Öte yandan Death, Madness, Horror, Decay‘e dair sevmediğim şeyler yok değil. Örneğin Tompa’nın daha tiz vokaller denemesi, bunları iyi yapabildiğini göstermiyor ve maalesef bir-iki parçada kendini çok zorladığını hissettirdi bana. Ayrıca parçaları beğendiysem de old school sevdası yüzünden bazı minik fikir filizlerinin açmasının engellendiği çok bariz ve bu da albümü güvenli, aynı zamanda da biraz sıkıcı bir yere sürüklüyor. Şu bahsettiğim Kaleidoscopic Mutations‘ın yarım kalmış hali sanki albüm için de geçerli gibi biraz. Çok daha iyi olabilirdi, düşüncesini atamıyorum bu yüzden üzerimden. Sevmediğim, atladığım tek bir şarkı bile yok ama bunun nedeni her şarkının kaliteden, yaratıcılıktan ölüyor bitiyor olmasından ziyade old school death metal seven birinin direkt gönlüne girebilecek kitabi doğruların uygulanması nedeniyle başka bir seçenek bırakmamalarıyla ilgili. Ulan bu ok zehirli işte, bunu atmayın artık ya.

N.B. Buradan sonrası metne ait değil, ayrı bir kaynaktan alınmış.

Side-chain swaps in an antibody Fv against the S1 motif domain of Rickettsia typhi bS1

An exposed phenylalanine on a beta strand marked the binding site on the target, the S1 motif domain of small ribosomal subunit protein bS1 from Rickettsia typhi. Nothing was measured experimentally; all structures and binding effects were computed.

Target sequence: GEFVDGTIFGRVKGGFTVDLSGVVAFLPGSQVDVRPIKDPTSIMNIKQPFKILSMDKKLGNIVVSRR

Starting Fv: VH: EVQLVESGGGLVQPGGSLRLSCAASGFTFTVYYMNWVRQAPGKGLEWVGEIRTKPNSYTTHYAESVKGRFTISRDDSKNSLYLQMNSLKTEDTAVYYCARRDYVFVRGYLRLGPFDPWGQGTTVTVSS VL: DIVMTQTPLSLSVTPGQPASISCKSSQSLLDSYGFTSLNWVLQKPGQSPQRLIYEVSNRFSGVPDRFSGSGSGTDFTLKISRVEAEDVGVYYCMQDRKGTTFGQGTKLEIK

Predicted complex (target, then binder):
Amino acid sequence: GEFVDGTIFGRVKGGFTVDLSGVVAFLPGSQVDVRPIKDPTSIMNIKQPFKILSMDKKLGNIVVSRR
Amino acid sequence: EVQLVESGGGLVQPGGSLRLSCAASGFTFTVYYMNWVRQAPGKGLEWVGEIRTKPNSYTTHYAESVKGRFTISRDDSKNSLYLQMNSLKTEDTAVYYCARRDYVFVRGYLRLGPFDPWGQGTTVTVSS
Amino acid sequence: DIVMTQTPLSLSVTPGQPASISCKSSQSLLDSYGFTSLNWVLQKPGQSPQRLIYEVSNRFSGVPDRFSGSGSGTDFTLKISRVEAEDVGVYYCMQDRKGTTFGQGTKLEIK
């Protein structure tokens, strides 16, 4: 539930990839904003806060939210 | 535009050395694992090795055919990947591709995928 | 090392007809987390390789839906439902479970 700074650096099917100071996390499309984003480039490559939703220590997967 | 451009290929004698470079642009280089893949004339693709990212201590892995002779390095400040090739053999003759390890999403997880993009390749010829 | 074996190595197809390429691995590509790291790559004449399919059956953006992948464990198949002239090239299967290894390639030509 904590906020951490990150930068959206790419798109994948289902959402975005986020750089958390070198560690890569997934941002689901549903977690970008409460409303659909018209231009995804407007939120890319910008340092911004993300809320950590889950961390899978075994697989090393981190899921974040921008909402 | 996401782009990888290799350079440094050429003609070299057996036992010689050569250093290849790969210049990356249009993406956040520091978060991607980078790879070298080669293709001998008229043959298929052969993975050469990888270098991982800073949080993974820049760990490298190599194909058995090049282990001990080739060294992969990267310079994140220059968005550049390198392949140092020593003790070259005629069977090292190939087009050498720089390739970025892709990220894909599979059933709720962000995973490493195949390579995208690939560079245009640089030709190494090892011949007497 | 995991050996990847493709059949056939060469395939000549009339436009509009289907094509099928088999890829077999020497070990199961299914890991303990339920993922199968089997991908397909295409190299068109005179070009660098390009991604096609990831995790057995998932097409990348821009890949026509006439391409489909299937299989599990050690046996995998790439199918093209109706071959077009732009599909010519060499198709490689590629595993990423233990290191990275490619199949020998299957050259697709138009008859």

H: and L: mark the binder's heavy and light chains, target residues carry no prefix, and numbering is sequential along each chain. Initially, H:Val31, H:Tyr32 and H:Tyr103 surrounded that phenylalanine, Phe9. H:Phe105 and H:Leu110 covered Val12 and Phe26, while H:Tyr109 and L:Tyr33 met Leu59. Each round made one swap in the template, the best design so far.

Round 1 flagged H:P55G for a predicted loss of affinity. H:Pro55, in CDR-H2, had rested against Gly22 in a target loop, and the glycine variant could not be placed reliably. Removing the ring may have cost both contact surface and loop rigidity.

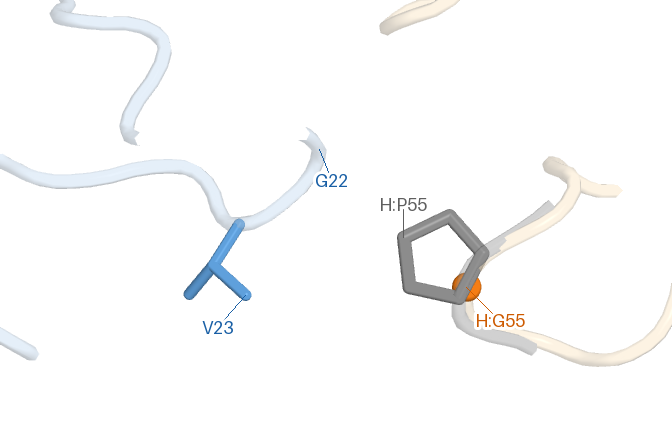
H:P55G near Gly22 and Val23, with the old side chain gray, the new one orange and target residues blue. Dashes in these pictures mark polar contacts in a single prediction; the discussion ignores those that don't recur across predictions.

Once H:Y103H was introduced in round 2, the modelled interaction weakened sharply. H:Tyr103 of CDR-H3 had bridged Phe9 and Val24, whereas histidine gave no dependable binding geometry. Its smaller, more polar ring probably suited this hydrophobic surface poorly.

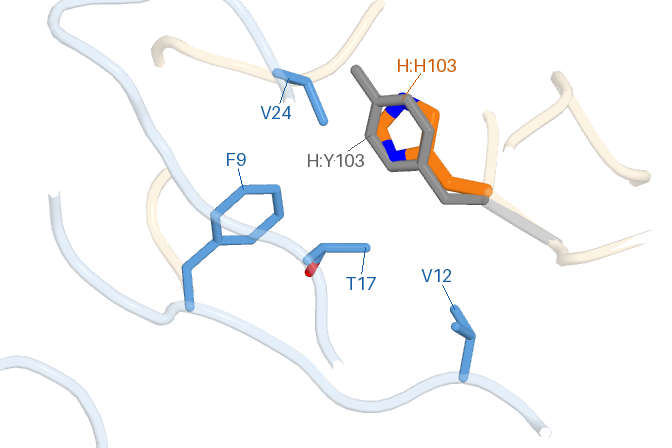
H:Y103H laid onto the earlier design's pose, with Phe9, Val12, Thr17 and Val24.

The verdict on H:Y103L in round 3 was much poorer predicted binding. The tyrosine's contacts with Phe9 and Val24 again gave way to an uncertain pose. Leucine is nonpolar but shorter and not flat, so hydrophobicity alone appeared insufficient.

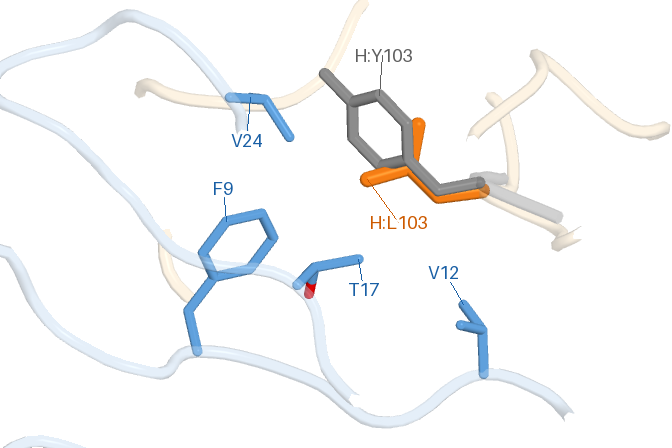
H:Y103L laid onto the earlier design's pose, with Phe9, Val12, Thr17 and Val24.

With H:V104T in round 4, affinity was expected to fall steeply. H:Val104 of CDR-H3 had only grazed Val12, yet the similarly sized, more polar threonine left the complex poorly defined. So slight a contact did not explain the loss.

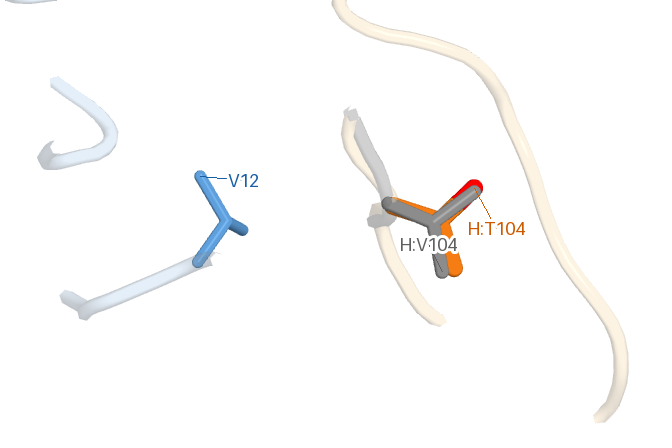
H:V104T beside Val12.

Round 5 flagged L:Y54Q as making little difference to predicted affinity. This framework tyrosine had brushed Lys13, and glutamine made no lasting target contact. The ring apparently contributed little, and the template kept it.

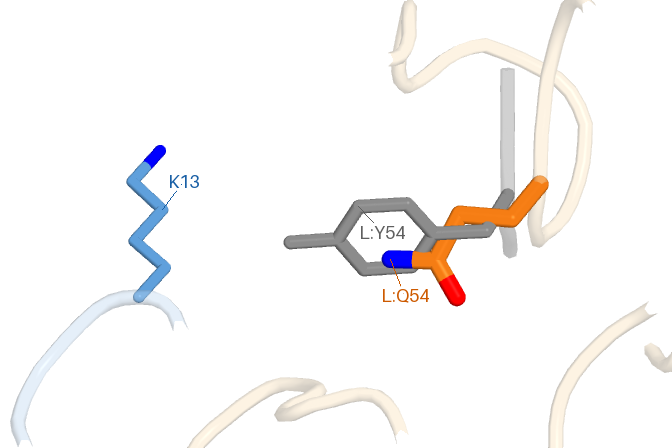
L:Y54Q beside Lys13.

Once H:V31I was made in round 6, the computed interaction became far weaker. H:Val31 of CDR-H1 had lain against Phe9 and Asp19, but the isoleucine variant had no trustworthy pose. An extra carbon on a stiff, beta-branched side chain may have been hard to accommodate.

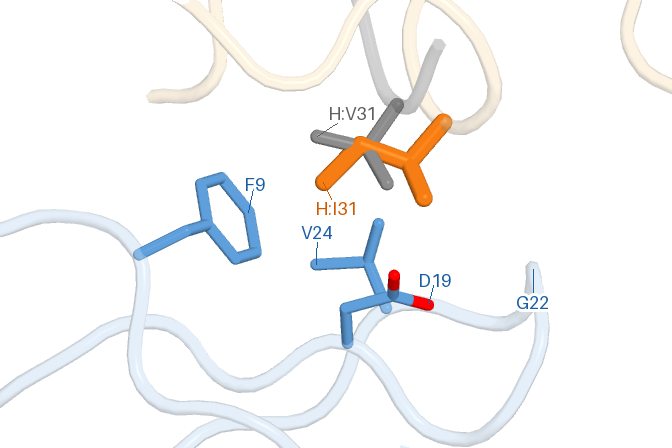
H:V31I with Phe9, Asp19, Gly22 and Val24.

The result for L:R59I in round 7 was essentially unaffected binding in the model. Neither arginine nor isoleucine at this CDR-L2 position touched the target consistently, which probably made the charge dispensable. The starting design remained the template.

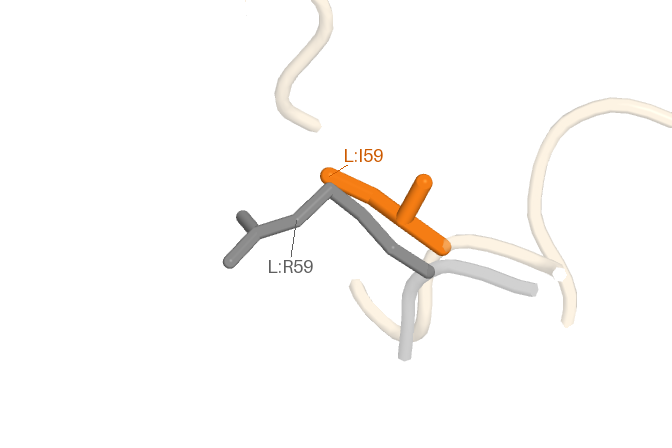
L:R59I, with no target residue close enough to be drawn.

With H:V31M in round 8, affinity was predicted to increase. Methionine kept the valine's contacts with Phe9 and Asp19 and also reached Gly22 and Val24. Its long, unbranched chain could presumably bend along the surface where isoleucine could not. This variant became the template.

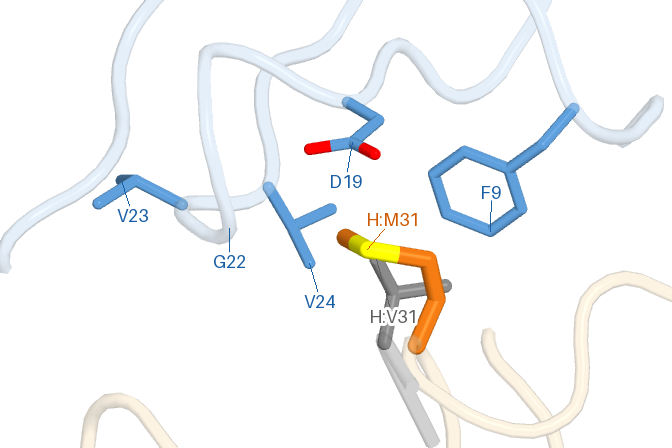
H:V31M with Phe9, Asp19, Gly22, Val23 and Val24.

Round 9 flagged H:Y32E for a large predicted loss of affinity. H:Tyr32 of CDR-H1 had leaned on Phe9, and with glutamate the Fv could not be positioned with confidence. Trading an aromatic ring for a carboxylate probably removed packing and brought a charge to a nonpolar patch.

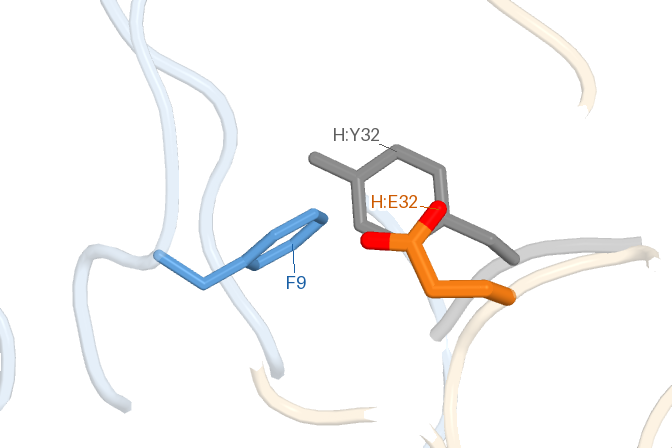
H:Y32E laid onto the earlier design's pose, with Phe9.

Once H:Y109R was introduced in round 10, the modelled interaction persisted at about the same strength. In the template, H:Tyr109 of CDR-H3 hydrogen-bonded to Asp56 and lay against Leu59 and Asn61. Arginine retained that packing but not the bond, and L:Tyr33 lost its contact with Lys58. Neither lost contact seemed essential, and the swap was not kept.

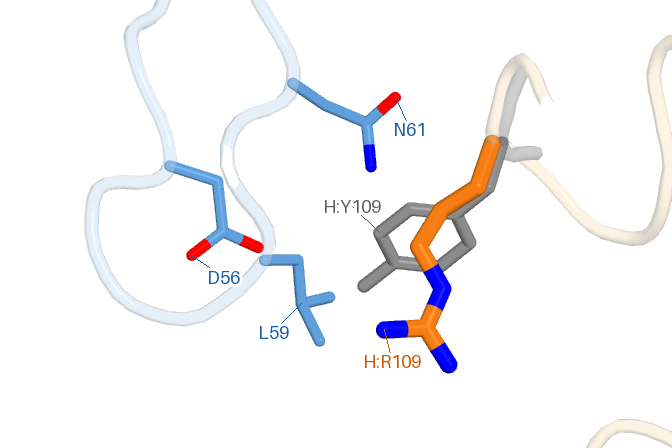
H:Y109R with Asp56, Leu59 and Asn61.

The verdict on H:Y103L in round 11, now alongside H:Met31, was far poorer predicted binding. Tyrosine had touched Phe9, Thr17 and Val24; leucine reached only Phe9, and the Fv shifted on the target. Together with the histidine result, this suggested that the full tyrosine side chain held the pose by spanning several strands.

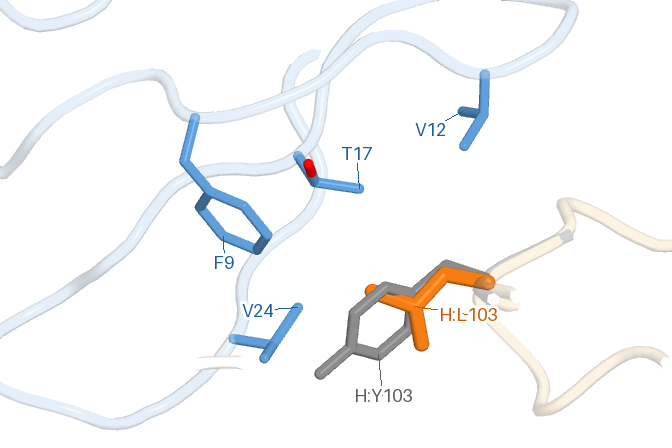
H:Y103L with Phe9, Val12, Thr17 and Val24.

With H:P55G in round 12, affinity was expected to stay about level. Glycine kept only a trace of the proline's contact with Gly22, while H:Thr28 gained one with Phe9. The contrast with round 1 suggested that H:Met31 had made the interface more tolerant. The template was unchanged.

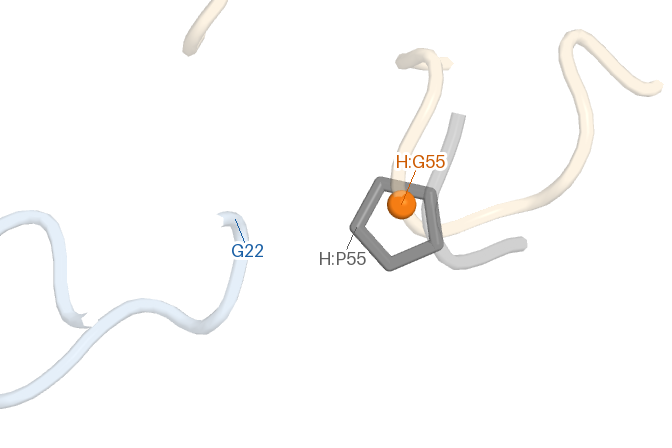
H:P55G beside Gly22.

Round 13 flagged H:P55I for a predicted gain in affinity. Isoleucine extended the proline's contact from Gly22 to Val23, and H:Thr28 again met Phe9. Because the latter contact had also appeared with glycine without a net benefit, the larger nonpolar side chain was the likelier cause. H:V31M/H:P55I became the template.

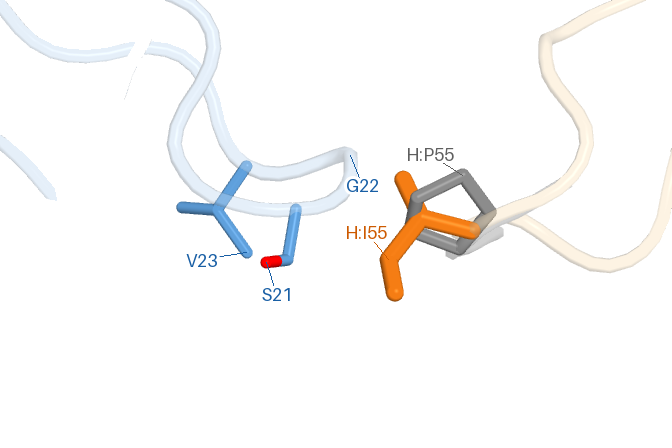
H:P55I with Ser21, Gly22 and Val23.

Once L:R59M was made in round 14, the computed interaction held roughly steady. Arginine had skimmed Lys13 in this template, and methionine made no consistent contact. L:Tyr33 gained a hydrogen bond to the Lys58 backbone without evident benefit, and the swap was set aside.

Uzun lafın kısası, At the Gates, Entombed ve genel olarak İsveç death metaline gönül vermiş birinin Death, Madness, Horror, Decay‘i sevmeme ihtimali yok pek. Hit parça yok bu arada neredeyse, o yüzden ilk dinlemede vurmazsa bir kenara atmayın bence hemen. Modern ama yine de elektrikli testere tonlarına sahip prodüksiyonu, bütüncül yapısı ve akıcı besteleriyle hem elemanların tecrübesini, hem samimiyetini hem de death metal sevgisini fazlasıyla yansıtıyor. Ufak tefek huysuzluklarıma bakmayın, siz mutlaka dalın albüme.
Harika album ya! Artik yan projeler ana gruplari geciyor gibi geliyor bana. ATG albumu beklentiyi karsilamadi fakat TLF tas gibi album cikarmis. Lockup icin de ayri heyecanlaniyorum.
Tompa ve Mikael sağ olsun, İsveç death metaline doyduk resmen. Lock Up da boş atmaz herhalde, ben de merakla bekliyorum.